**What you should do**
Copy, exactly as written, the lines that begin at the one containing "## Mutant 4" and end at the one containing "## Mutant 5". Skip any pictures in the data below.

**Records**
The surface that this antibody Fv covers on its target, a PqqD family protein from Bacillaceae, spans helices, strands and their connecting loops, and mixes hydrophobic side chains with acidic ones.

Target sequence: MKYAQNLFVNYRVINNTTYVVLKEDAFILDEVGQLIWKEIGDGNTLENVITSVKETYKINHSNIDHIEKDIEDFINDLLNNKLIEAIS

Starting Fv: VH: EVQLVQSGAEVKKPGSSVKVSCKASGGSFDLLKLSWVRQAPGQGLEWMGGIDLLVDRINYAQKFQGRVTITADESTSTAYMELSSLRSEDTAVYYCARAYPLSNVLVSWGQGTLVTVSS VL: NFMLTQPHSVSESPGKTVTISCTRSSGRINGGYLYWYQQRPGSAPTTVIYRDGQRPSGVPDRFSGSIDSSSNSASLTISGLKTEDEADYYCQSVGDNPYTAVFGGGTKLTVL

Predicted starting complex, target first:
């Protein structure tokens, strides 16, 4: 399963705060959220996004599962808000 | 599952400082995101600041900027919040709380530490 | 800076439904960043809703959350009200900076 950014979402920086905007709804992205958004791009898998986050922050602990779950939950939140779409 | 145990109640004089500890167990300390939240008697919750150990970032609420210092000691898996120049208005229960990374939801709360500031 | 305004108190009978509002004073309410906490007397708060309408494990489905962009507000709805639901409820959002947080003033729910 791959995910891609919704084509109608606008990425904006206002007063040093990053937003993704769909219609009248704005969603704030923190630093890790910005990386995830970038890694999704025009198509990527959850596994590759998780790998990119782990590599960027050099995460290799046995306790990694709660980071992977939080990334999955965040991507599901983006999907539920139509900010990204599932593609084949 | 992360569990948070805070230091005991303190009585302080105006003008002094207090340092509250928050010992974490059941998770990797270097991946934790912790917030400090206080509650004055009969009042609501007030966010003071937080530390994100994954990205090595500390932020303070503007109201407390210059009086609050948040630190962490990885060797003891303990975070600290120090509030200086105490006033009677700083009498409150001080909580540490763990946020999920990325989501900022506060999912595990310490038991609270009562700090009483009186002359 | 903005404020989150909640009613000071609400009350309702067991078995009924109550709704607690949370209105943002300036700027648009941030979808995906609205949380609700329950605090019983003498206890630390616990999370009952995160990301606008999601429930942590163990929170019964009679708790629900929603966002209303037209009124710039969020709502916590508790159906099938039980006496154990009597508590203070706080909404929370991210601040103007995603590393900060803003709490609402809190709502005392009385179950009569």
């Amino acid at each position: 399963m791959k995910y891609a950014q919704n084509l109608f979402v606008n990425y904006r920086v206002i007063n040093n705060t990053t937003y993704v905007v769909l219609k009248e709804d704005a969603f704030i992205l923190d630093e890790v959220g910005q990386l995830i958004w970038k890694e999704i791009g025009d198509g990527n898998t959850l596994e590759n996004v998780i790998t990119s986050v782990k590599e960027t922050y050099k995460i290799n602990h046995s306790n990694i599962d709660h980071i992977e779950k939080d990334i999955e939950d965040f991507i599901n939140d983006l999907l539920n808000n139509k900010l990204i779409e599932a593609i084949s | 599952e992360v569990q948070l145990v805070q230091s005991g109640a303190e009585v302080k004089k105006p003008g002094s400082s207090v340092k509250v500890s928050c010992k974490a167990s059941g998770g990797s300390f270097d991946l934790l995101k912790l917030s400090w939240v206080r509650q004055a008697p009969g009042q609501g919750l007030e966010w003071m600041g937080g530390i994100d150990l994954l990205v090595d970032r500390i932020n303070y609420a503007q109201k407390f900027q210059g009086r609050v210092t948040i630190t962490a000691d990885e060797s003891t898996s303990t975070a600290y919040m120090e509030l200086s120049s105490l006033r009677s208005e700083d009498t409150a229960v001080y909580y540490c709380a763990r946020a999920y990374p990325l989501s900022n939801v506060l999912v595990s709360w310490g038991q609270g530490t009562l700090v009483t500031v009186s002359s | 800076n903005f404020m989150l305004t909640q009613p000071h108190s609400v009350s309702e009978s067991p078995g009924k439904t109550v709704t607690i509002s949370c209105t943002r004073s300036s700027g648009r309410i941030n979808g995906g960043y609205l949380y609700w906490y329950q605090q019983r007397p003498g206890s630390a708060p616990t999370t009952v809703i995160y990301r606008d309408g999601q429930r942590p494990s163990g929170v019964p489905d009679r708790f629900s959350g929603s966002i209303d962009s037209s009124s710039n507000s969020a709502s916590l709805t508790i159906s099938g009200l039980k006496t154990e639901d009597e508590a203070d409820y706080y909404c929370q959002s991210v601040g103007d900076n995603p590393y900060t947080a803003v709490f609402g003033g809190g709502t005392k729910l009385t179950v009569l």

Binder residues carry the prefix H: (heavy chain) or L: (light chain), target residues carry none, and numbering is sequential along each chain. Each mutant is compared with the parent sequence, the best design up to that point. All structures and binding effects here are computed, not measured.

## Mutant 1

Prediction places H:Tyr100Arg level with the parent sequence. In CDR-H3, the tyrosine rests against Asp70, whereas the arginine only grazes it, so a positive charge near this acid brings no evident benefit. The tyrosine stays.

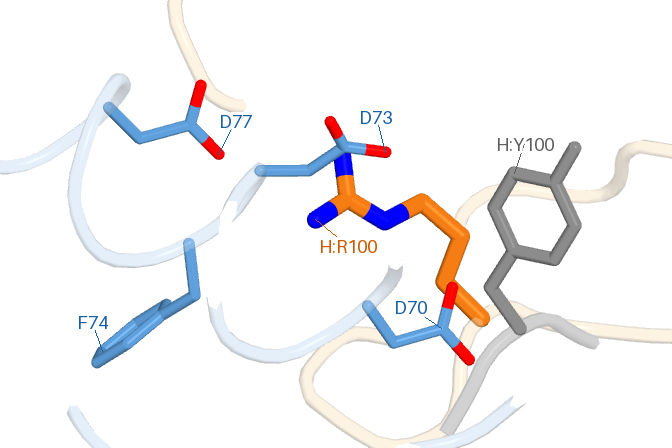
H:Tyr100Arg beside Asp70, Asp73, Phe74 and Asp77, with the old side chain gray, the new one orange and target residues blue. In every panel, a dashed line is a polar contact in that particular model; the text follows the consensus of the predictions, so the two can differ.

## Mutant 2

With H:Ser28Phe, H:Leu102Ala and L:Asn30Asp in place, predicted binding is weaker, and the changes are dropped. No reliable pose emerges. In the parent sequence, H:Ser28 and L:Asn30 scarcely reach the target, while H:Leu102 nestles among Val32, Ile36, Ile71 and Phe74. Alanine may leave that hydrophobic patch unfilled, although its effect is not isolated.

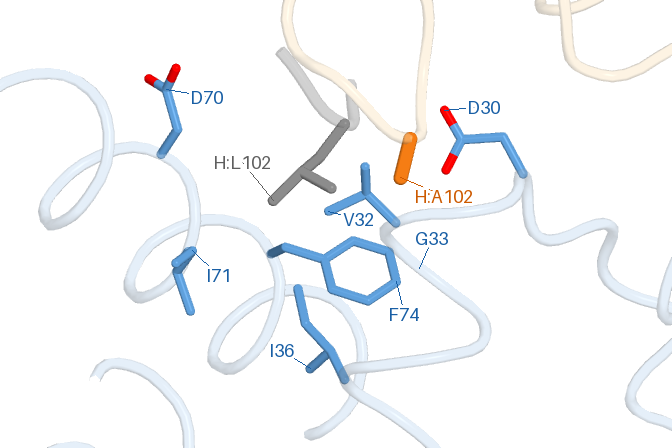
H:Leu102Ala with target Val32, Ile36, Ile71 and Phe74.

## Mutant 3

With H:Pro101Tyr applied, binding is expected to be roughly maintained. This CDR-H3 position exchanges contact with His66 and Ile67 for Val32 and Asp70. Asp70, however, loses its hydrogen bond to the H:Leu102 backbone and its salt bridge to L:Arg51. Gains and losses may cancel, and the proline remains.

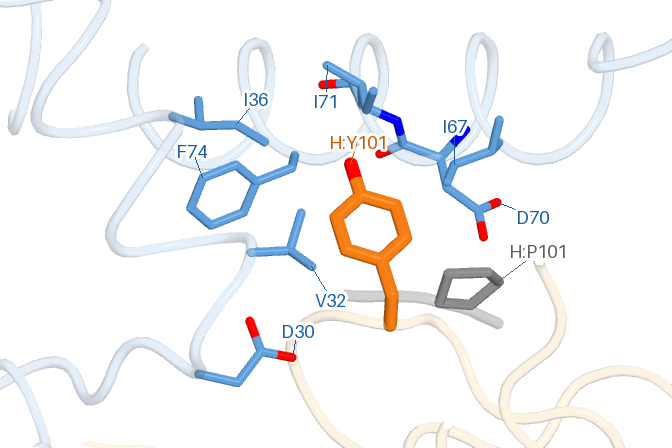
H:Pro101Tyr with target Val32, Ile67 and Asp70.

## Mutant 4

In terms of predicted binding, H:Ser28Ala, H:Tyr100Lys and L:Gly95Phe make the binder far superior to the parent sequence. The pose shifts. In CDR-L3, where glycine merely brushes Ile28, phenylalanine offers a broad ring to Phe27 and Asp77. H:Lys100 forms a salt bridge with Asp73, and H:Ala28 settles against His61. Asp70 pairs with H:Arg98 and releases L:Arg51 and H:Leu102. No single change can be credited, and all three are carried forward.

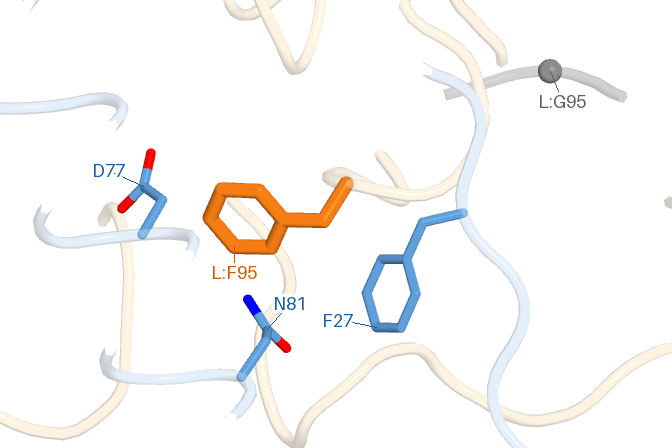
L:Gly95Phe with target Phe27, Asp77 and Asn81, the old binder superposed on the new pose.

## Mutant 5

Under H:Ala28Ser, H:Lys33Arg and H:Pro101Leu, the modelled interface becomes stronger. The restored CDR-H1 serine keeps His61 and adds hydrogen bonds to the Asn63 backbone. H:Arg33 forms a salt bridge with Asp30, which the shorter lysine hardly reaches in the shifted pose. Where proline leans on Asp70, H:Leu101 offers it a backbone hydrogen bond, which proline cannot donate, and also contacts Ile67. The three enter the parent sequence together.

**Solution below**
## Mutant 4

In terms of predicted binding, H:Ser28Ala, H:Tyr100Lys and L:Gly95Phe make the binder far superior to the parent sequence. The pose shifts. In CDR-L3, where glycine merely brushes Ile28, phenylalanine offers a broad ring to Phe27 and Asp77. H:Lys100 forms a salt bridge with Asp73, and H:Ala28 settles against His61. Asp70 pairs with H:Arg98 and releases L:Arg51 and H:Leu102. No single change can be credited, and all three are carried forward.

L:Gly95Phe with target Phe27, Asp77 and Asn81, the old binder superposed on the new pose.

## Mutant 5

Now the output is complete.